**SUPPLIED RECORDS**
"""

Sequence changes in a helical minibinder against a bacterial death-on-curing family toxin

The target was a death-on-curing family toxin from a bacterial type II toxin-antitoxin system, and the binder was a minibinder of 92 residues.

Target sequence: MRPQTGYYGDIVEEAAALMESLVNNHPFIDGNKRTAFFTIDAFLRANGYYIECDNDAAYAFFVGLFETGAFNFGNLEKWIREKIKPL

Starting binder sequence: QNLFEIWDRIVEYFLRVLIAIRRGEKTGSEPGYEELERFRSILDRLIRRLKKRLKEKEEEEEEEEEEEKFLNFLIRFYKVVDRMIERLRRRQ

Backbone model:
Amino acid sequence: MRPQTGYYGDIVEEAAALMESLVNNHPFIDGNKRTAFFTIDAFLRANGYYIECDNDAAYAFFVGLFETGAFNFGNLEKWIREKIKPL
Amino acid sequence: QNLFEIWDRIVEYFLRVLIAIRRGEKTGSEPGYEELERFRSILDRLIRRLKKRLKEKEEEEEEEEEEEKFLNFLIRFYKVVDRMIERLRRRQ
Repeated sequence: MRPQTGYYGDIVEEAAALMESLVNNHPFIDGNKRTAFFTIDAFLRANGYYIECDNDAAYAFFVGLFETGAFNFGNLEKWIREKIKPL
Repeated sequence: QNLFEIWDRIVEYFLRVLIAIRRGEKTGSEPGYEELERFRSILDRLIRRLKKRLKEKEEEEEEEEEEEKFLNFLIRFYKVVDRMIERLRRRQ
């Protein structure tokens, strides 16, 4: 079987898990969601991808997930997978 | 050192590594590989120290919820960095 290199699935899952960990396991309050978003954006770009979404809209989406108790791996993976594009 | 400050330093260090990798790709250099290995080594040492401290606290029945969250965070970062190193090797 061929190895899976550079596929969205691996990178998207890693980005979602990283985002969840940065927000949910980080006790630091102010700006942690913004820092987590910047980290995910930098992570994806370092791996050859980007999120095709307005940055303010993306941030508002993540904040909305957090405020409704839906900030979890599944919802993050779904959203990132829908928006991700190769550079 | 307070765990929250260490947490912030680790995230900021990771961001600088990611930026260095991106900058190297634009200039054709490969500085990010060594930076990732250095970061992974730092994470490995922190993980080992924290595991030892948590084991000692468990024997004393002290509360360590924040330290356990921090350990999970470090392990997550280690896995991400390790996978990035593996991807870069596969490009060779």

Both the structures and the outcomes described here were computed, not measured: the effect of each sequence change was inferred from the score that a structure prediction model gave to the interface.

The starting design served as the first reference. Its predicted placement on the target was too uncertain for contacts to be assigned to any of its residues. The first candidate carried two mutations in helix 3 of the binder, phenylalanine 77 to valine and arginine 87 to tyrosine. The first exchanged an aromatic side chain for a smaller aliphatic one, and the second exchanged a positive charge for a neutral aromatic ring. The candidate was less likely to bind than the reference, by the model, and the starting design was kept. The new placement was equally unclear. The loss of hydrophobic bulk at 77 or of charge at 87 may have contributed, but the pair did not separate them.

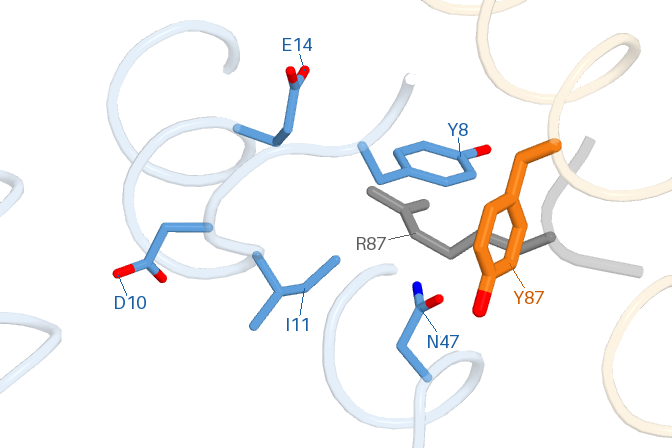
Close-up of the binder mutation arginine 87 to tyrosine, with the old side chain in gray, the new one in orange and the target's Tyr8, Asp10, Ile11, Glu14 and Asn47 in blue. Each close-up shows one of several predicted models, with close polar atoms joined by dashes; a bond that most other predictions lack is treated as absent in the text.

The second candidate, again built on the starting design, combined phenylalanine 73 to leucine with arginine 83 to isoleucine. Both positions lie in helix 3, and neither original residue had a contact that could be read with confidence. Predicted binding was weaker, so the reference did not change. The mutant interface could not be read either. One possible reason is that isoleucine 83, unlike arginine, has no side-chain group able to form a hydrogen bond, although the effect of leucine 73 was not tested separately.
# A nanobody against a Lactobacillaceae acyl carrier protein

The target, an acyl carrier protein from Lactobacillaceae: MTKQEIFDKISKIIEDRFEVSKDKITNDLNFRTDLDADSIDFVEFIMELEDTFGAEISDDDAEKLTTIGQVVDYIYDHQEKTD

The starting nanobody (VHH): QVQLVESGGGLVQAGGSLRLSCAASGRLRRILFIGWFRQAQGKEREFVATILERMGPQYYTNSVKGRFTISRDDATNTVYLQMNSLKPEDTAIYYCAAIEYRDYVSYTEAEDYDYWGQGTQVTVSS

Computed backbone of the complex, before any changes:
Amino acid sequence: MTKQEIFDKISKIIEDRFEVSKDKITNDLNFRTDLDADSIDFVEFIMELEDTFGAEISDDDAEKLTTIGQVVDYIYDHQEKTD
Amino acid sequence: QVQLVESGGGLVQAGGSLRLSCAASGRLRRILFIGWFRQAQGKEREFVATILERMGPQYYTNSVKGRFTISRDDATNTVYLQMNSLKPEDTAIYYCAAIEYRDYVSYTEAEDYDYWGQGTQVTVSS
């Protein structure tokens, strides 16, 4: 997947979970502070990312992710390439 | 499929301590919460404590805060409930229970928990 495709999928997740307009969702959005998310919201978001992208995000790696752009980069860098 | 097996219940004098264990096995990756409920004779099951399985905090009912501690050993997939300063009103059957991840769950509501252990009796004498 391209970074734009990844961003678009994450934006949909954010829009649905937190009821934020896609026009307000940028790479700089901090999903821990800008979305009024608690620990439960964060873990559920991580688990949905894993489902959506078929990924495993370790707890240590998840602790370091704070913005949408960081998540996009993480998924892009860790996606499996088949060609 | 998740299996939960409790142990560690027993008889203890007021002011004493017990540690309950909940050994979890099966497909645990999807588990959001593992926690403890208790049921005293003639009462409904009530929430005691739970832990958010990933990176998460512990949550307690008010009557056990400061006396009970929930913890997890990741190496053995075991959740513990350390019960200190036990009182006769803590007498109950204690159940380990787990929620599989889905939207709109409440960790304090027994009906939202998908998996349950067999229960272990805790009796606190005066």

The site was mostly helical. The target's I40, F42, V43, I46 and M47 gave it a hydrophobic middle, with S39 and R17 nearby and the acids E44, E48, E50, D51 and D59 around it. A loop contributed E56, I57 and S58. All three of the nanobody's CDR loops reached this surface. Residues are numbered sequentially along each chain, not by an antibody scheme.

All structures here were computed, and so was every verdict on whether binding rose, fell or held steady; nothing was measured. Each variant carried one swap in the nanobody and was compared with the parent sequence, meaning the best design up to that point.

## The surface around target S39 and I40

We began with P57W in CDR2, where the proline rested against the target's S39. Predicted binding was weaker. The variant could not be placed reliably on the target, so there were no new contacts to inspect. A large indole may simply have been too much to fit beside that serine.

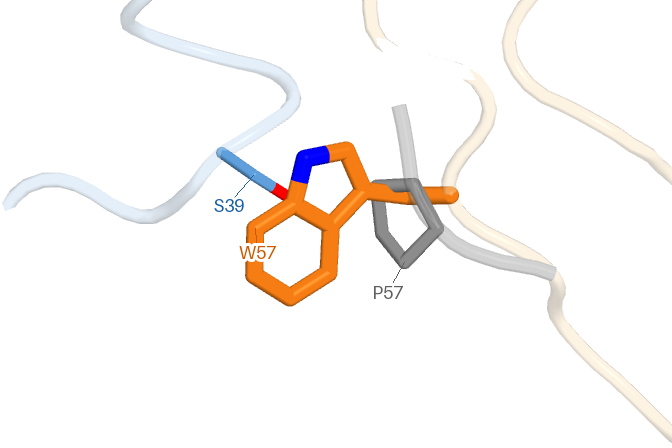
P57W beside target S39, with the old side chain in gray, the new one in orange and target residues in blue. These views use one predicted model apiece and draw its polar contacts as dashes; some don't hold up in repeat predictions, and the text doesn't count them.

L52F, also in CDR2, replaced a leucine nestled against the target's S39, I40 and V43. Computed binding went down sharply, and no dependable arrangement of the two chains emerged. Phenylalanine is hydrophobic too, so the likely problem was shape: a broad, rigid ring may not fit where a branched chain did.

"""

**WORK TO BE COMPLETED**
The whole listing should be restated word for word, with no pictures.

**EXERCISE RESPONSE**
Sequence changes in a helical minibinder against a bacterial death-on-curing family toxin

The target was a death-on-curing family toxin from a bacterial type II toxin-antitoxin system, and the binder was a minibinder of 92 residues.

Target sequence: MRPQTGYYGDIVEEAAALMESLVNNHPFIDGNKRTAFFTIDAFLRANGYYIECDNDAAYAFFVGLFETGAFNFGNLEKWIREKIKPL

Starting binder sequence: QNLFEIWDRIVEYFLRVLIAIRRGEKTGSEPGYEELERFRSILDRLIRRLKKRLKEKEEEEEEEEEEEKFLNFLIRFYKVVDRMIERLRRRQ

Backbone model:
Amino acid sequence: MRPQTGYYGDIVEEAAALMESLVNNHPFIDGNKRTAFFTIDAFLRANGYYIECDNDAAYAFFVGLFETGAFNFGNLEKWIREKIKPL
Amino acid sequence: QNLFEIWDRIVEYFLRVLIAIRRGEKTGSEPGYEELERFRSILDRLIRRLKKRLKEKEEEEEEEEEEEKFLNFLIRFYKVVDRMIERLRRRQ
Repeated sequence: MRPQTGYYGDIVEEAAALMESLVNNHPFIDGNKRTAFFTIDAFLRANGYYIECDNDAAYAFFVGLFETGAFNFGNLEKWIREKIKPL
Repeated sequence: QNLFEIWDRIVEYFLRVLIAIRRGEKTGSEPGYEELERFRSILDRLIRRLKKRLKEKEEEEEEEEEEEKFLNFLIRFYKVVDRMIERLRRRQ
């Protein structure tokens, strides 16, 4: 079987898990969601991808997930997978 | 050192590594590989120290919820960095 290199699935899952960990396991309050978003954006770009979404809209989406108790791996993976594009 | 400050330093260090990798790709250099290995080594040492401290606290029945969250965070970062190193090797 061929190895899976550079596929969205691996990178998207890693980005979602990283985002969840940065927000949910980080006790630091102010700006942690913004820092987590910047980290995910930098992570994806370092791996050859980007999120095709307005940055303010993306941030508002993540904040909305957090405020409704839906900030979890599944919802993050779904959203990132829908928006991700190769550079 | 307070765990929250260490947490912030680790995230900021990771961001600088990611930026260095991106900058190297634009200039054709490969500085990010060594930076990732250095970061992974730092994470490995922190993980080992924290595991030892948590084991000692468990024997004393002290509360360590924040330290356990921090350990999970470090392990997550280690896995991400390790996978990035593996991807870069596969490009060779």

Both the structures and the outcomes described here were computed, not measured: the effect of each sequence change was inferred from the score that a structure prediction model gave to the interface.

The starting design served as the first reference. Its predicted placement on the target was too uncertain for contacts to be assigned to any of its residues. The first candidate carried two mutations in helix 3 of the binder, phenylalanine 77 to valine and arginine 87 to tyrosine. The first exchanged an aromatic side chain for a smaller aliphatic one, and the second exchanged a positive charge for a neutral aromatic ring. The candidate was less likely to bind than the reference, by the model, and the starting design was kept. The new placement was equally unclear. The loss of hydrophobic bulk at 77 or of charge at 87 may have contributed, but the pair did not separate them.

Close-up of the binder mutation arginine 87 to tyrosine, with the old side chain in gray, the new one in orange and the target's Tyr8, Asp10, Ile11, Glu14 and Asn47 in blue. Each close-up shows one of several predicted models, with close polar atoms joined by dashes; a bond that most other predictions lack is treated as absent in the text.

The second candidate, again built on the starting design, combined phenylalanine 73 to leucine with arginine 83 to isoleucine. Both positions lie in helix 3, and neither original residue had a contact that could be read with confidence. Predicted binding was weaker, so the reference did not change. The mutant interface could not be read either. One possible reason is that isoleucine 83, unlike arginine, has no side-chain group able to form a hydrogen bond, although the effect of leucine 73 was not tested separately.
# A nanobody against a Lactobacillaceae acyl carrier protein

The target, an acyl carrier protein from Lactobacillaceae: MTKQEIFDKISKIIEDRFEVSKDKITNDLNFRTDLDADSIDFVEFIMELEDTFGAEISDDDAEKLTTIGQVVDYIYDHQEKTD

The starting nanobody (VHH): QVQLVESGGGLVQAGGSLRLSCAASGRLRRILFIGWFRQAQGKEREFVATILERMGPQYYTNSVKGRFTISRDDATNTVYLQMNSLKPEDTAIYYCAAIEYRDYVSYTEAEDYDYWGQGTQVTVSS

Computed backbone of the complex, before any changes:
Amino acid sequence: MTKQEIFDKISKIIEDRFEVSKDKITNDLNFRTDLDADSIDFVEFIMELEDTFGAEISDDDAEKLTTIGQVVDYIYDHQEKTD
Amino acid sequence: QVQLVESGGGLVQAGGSLRLSCAASGRLRRILFIGWFRQAQGKEREFVATILERMGPQYYTNSVKGRFTISRDDATNTVYLQMNSLKPEDTAIYYCAAIEYRDYVSYTEAEDYDYWGQGTQVTVSS
């Protein structure tokens, strides 16, 4: 997947979970502070990312992710390439 | 499929301590919460404590805060409930229970928990 495709999928997740307009969702959005998310919201978001992208995000790696752009980069860098 | 097996219940004098264990096995990756409920004779099951399985905090009912501690050993997939300063009103059957991840769950509501252990009796004498 391209970074734009990844961003678009994450934006949909954010829009649905937190009821934020896609026009307000940028790479700089901090999903821990800008979305009024608690620990439960964060873990559920991580688990949905894993489902959506078929990924495993370790707890240590998840602790370091704070913005949408960081998540996009993480998924892009860790996606499996088949060609 | 998740299996939960409790142990560690027993008889203890007021002011004493017990540690309950909940050994979890099966497909645990999807588990959001593992926690403890208790049921005293003639009462409904009530929430005691739970832990958010990933990176998460512990949550307690008010009557056990400061006396009970929930913890997890990741190496053995075991959740513990350390019960200190036990009182006769803590007498109950204690159940380990787990929620599989889905939207709109409440960790304090027994009906939202998908998996349950067999229960272990805790009796606190005066």

The site was mostly helical. The target's I40, F42, V43, I46 and M47 gave it a hydrophobic middle, with S39 and R17 nearby and the acids E44, E48, E50, D51 and D59 around it. A loop contributed E56, I57 and S58. All three of the nanobody's CDR loops reached this surface. Residues are numbered sequentially along each chain, not by an antibody scheme.

All structures here were computed, and so was every verdict on whether binding rose, fell or held steady; nothing was measured. Each variant carried one swap in the nanobody and was compared with the parent sequence, meaning the best design up to that point.

## The surface around target S39 and I40

We began with P57W in CDR2, where the proline rested against the target's S39. Predicted binding was weaker. The variant could not be placed reliably on the target, so there were no new contacts to inspect. A large indole may simply have been too much to fit beside that serine.

P57W beside target S39, with the old side chain in gray, the new one in orange and target residues in blue. These views use one predicted model apiece and draw its polar contacts as dashes; some don't hold up in repeat predictions, and the text doesn't count them.

L52F, also in CDR2, replaced a leucine nestled against the target's S39, I40 and V43. Computed binding went down sharply, and no dependable arrangement of the two chains emerged. Phenylalanine is hydrophobic too, so the likely problem was shape: a broad, rigid ring may not fit where a branched chain did.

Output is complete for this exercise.